▶ Instructions to follow
Return, from the material below, each line in which the word "methionine" is present.

▶ Dataset content
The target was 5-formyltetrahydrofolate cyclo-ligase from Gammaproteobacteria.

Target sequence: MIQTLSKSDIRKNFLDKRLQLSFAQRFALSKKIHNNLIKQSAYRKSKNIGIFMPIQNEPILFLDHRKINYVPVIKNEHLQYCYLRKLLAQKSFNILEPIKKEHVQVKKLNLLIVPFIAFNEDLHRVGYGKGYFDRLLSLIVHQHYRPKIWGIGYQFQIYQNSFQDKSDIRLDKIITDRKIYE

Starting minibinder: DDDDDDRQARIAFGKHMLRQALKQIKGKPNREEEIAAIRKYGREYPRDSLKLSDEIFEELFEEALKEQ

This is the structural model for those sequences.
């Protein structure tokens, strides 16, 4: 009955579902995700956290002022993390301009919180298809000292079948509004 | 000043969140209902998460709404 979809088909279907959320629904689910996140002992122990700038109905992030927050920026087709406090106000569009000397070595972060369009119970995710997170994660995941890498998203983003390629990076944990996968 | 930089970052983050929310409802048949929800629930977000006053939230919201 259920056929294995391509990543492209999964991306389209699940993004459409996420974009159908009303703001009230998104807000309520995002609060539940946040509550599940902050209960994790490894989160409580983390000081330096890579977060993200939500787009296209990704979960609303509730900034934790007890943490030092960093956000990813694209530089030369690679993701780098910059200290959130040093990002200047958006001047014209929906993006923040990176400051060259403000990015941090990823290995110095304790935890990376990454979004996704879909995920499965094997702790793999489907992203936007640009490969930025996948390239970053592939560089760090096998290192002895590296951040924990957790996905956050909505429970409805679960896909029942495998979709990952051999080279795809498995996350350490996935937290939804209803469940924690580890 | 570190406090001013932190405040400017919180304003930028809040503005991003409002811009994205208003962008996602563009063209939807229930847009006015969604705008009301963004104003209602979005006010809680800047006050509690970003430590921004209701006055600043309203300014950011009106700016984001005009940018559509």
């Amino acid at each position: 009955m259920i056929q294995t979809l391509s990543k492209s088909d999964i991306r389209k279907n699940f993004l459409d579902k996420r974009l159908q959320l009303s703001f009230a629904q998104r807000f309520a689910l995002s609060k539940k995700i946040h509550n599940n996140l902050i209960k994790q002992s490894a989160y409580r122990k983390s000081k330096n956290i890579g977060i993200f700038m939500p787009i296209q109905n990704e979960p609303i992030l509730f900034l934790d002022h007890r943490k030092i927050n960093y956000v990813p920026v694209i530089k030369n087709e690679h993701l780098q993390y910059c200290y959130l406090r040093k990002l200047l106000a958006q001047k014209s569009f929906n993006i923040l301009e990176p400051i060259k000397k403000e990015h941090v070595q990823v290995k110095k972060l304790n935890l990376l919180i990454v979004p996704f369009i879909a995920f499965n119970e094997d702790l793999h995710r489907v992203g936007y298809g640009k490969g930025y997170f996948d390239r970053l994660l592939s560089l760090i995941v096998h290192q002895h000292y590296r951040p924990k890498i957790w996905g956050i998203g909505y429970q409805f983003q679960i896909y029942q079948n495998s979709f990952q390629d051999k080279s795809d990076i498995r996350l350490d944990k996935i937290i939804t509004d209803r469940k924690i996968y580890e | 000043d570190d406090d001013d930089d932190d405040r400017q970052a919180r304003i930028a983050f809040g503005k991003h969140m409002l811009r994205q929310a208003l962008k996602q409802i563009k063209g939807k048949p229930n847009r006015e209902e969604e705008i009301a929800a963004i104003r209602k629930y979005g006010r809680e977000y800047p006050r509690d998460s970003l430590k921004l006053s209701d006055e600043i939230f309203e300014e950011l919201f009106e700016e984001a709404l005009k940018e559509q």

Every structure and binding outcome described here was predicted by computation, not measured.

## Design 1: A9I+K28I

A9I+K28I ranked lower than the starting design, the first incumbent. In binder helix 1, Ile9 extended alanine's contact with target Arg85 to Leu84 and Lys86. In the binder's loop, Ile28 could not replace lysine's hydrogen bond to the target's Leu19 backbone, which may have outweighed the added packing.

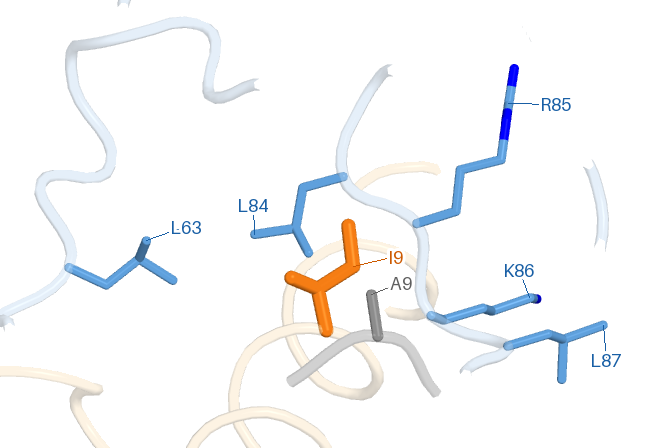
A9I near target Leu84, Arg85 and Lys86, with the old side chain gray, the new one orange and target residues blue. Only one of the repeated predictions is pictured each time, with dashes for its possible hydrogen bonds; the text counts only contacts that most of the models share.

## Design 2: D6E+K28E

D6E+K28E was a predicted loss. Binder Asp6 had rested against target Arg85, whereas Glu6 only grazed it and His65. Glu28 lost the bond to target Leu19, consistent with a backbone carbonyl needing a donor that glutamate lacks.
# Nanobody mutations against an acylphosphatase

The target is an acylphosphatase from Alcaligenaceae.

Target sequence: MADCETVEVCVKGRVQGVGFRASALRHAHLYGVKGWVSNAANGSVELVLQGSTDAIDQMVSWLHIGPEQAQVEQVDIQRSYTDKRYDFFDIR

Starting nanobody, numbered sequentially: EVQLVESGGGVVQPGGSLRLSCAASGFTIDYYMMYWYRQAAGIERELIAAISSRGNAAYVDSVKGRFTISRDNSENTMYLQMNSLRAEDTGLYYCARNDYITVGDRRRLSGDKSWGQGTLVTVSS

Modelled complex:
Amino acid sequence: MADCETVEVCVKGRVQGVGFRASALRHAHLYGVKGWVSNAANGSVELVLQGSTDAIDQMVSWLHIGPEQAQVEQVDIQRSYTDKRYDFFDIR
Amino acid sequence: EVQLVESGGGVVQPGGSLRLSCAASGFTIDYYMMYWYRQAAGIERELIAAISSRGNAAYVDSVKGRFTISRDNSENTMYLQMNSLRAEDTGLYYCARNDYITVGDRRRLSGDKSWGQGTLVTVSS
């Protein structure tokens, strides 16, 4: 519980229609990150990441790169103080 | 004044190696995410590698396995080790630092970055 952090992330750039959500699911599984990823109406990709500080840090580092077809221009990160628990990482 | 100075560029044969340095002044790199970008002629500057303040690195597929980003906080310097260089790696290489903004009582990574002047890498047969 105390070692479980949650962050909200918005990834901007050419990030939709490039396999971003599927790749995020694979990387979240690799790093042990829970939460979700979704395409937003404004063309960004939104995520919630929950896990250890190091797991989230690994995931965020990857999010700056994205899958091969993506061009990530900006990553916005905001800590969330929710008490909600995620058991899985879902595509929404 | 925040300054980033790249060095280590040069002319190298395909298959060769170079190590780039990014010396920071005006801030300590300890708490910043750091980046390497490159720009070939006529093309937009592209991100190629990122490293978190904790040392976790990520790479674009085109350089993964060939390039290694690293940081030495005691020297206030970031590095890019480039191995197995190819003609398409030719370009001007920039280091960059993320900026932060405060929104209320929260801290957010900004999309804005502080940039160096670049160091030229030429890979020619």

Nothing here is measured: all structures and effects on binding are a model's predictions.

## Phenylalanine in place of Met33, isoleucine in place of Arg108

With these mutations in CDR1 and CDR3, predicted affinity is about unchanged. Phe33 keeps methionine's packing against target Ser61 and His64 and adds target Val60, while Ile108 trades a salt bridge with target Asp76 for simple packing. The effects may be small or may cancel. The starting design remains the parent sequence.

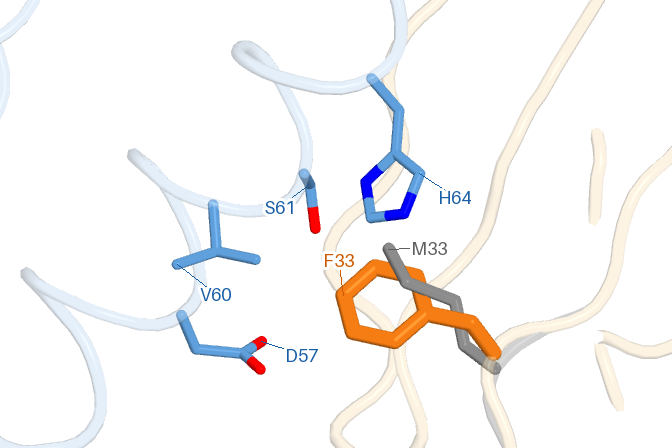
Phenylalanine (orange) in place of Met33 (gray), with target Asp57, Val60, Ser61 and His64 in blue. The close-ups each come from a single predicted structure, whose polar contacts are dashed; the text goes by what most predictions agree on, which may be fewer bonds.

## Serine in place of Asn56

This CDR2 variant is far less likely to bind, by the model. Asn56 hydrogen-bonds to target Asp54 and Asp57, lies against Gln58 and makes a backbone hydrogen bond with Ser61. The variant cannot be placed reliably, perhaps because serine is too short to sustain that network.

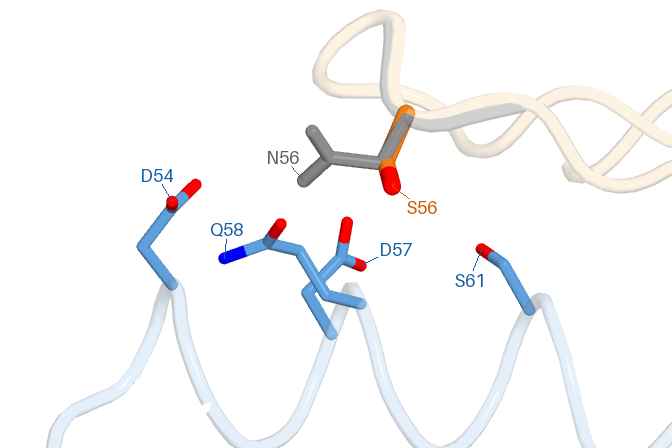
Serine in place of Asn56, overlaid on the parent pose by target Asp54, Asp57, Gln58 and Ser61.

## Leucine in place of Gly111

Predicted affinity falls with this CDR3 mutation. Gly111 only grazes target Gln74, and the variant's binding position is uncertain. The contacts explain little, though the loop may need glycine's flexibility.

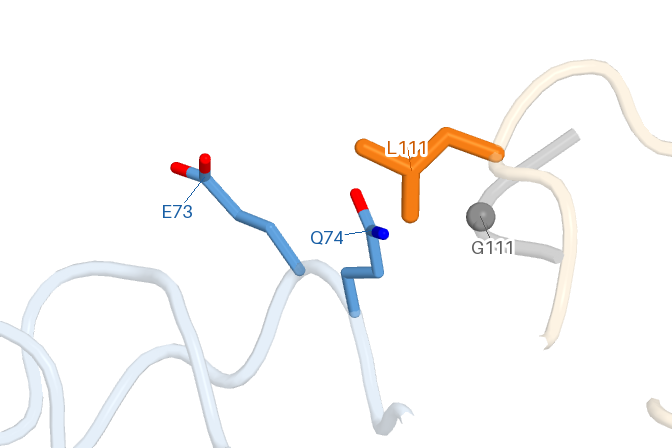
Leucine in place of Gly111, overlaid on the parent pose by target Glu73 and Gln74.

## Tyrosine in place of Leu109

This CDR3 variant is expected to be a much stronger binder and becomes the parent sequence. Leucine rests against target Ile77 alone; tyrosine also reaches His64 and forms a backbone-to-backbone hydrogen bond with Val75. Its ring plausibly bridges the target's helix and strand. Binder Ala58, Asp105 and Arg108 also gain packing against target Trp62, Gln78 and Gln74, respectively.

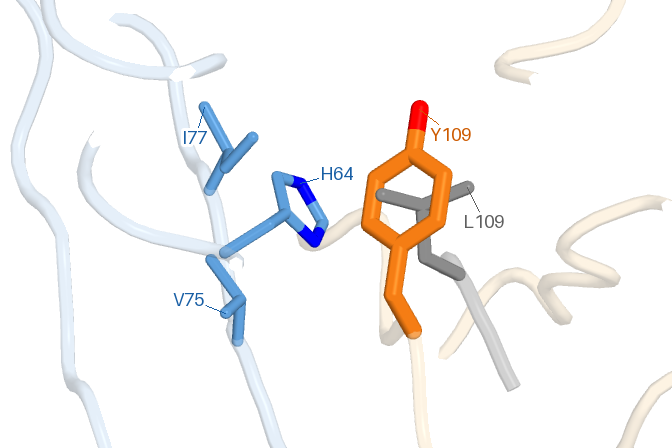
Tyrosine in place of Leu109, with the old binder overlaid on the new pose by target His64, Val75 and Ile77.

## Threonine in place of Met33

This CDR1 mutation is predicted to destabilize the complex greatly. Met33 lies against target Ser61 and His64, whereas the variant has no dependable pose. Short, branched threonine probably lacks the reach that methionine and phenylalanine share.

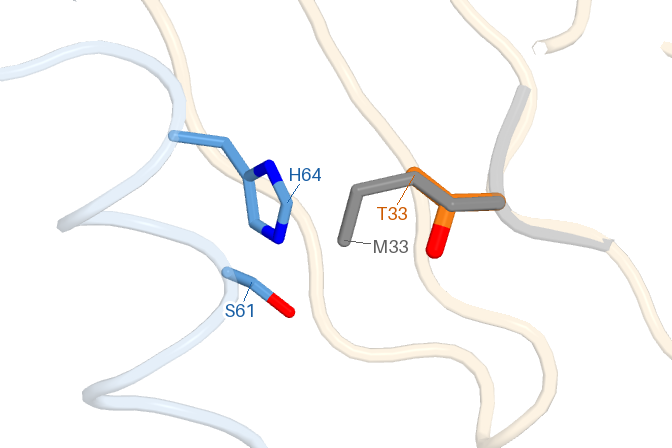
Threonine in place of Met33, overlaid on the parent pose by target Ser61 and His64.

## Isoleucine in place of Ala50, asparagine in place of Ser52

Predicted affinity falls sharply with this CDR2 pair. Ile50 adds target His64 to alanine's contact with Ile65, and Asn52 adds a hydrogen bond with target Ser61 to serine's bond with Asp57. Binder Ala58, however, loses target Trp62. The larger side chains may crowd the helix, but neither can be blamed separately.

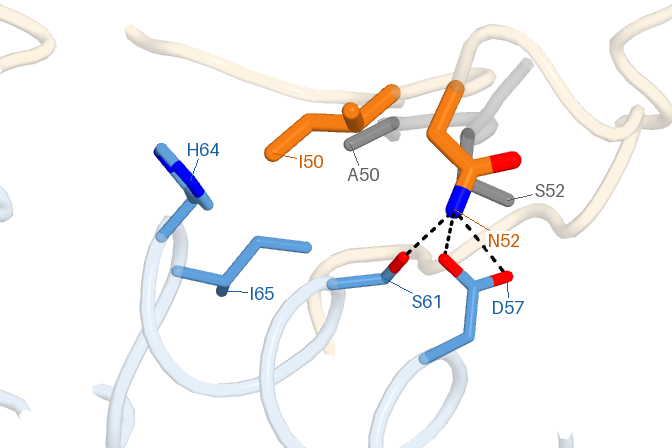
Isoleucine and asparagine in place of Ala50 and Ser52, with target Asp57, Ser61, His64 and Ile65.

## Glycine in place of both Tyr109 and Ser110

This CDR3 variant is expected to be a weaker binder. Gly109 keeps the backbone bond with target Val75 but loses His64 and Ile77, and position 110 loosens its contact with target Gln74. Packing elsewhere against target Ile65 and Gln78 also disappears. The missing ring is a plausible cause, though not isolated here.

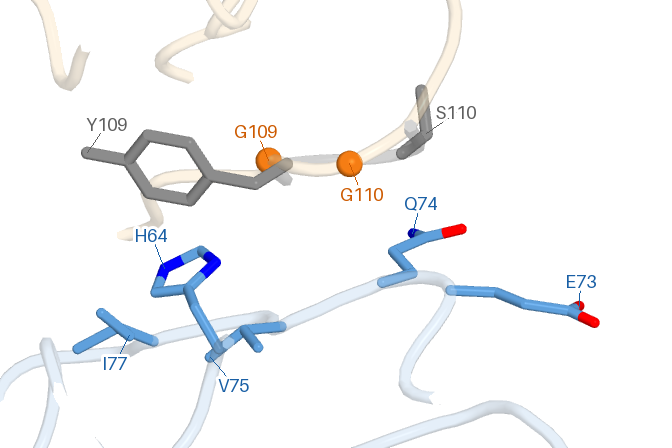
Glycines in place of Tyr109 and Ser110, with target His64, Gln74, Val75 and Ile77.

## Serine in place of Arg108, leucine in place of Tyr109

▶ Final answer
With these mutations in CDR1 and CDR3, predicted affinity is about unchanged. Phe33 keeps methionine's packing against target Ser61 and His64 and adds target Val60, while Ile108 trades a salt bridge with target Asp76 for simple packing. The effects may be small or may cancel. The starting design remains the parent sequence.
This CDR1 mutation is predicted to destabilize the complex greatly. Met33 lies against target Ser61 and His64, whereas the variant has no dependable pose. Short, branched threonine probably lacks the reach that methionine and phenylalanine share.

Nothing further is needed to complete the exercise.